Data provided:

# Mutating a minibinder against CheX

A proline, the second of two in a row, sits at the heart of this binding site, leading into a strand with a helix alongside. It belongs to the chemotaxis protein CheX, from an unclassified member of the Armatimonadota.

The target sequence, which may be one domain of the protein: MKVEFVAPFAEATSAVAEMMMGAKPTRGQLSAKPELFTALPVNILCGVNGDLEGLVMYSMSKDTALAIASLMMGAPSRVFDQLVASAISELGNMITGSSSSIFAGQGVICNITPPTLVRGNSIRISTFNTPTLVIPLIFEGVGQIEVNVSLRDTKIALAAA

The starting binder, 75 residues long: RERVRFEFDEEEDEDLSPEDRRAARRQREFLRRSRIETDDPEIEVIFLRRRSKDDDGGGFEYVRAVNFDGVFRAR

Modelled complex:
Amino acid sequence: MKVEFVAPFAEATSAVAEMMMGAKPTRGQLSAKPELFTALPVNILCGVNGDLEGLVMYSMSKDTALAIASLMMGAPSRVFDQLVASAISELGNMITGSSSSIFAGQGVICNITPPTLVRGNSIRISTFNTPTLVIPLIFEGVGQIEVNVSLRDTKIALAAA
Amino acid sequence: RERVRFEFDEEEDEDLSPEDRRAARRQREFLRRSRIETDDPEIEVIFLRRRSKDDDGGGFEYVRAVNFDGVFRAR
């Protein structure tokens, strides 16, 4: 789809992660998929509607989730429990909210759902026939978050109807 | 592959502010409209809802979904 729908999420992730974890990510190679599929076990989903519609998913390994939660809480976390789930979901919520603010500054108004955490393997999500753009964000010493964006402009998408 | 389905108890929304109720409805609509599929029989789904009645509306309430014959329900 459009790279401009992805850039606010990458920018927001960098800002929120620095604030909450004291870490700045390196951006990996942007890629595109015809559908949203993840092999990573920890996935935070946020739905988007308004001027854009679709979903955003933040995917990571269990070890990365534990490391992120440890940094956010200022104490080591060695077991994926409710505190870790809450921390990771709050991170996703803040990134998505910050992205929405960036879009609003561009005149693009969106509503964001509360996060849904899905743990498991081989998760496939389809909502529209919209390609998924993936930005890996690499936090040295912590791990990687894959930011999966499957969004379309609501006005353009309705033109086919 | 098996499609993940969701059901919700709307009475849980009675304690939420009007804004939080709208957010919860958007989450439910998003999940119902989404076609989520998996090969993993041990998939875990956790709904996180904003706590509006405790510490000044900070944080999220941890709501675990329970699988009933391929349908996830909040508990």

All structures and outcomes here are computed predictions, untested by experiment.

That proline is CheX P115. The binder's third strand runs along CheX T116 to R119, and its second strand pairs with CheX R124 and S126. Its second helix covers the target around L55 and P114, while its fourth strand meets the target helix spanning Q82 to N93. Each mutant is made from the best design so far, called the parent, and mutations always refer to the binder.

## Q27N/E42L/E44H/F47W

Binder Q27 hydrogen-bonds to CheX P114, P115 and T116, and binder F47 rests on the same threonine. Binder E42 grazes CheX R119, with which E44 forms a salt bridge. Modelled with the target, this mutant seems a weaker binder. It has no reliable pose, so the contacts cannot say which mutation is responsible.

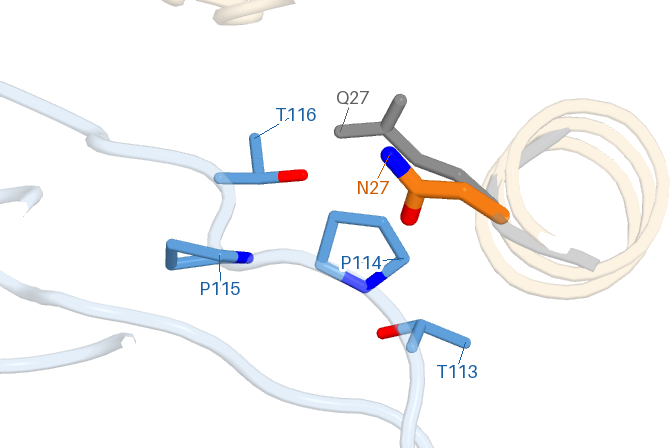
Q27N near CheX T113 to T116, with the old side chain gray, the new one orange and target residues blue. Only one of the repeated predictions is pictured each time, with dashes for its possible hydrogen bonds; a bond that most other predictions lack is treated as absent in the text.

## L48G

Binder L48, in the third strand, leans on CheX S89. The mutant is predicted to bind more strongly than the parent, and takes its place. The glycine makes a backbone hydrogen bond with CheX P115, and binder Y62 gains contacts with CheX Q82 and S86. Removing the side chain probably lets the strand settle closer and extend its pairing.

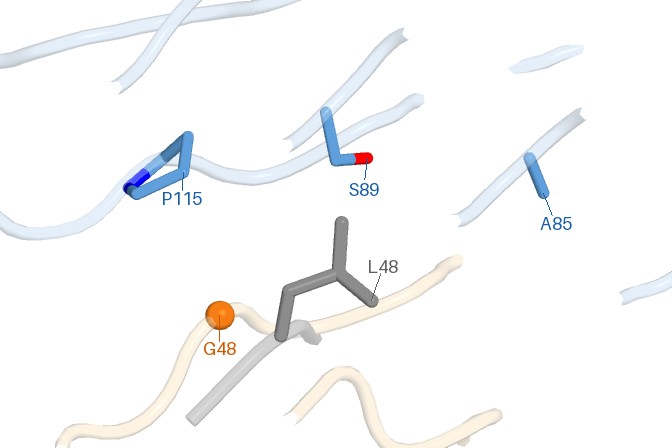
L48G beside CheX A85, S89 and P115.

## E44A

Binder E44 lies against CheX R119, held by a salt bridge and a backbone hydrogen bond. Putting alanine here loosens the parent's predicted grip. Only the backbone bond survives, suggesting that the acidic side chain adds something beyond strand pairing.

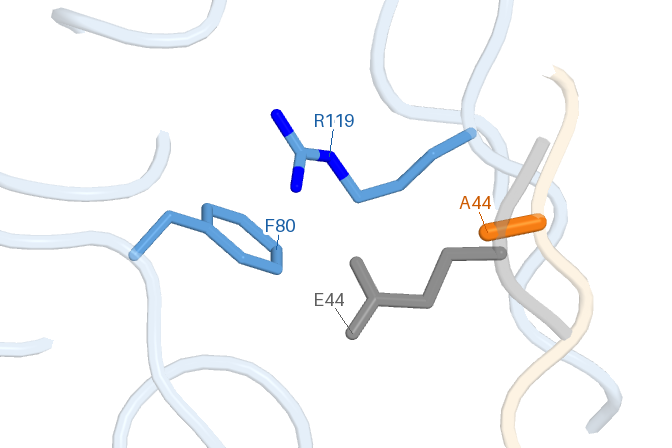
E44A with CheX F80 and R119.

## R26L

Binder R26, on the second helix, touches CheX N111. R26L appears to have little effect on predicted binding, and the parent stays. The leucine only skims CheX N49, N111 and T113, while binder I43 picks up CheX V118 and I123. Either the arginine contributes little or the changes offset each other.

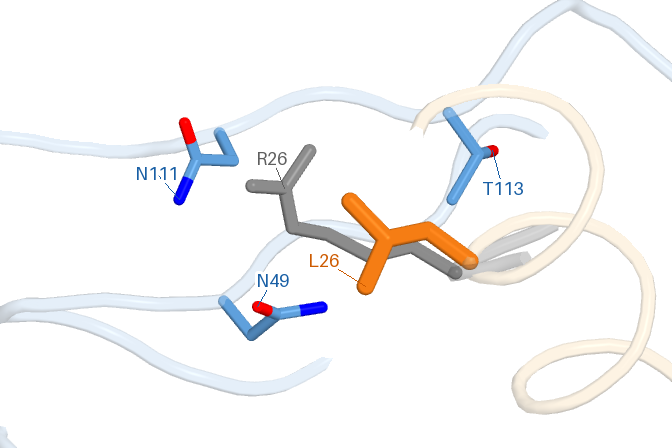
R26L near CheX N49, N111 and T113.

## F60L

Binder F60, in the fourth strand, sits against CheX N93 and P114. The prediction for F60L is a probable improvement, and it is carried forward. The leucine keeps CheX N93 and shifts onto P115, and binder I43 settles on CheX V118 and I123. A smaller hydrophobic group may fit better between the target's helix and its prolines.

What you have to do:
Word for word, set down the lines from the beginning of the records through the line that holds "A proline, the". Leave out the rest.

Reply:
# Mutating a minibinder against CheX

A proline, the second of two in a row, sits at the heart of this binding site, leading into a strand with a helix alongside. It belongs to the chemotaxis protein CheX, from an unclassified member of the Armatimonadota.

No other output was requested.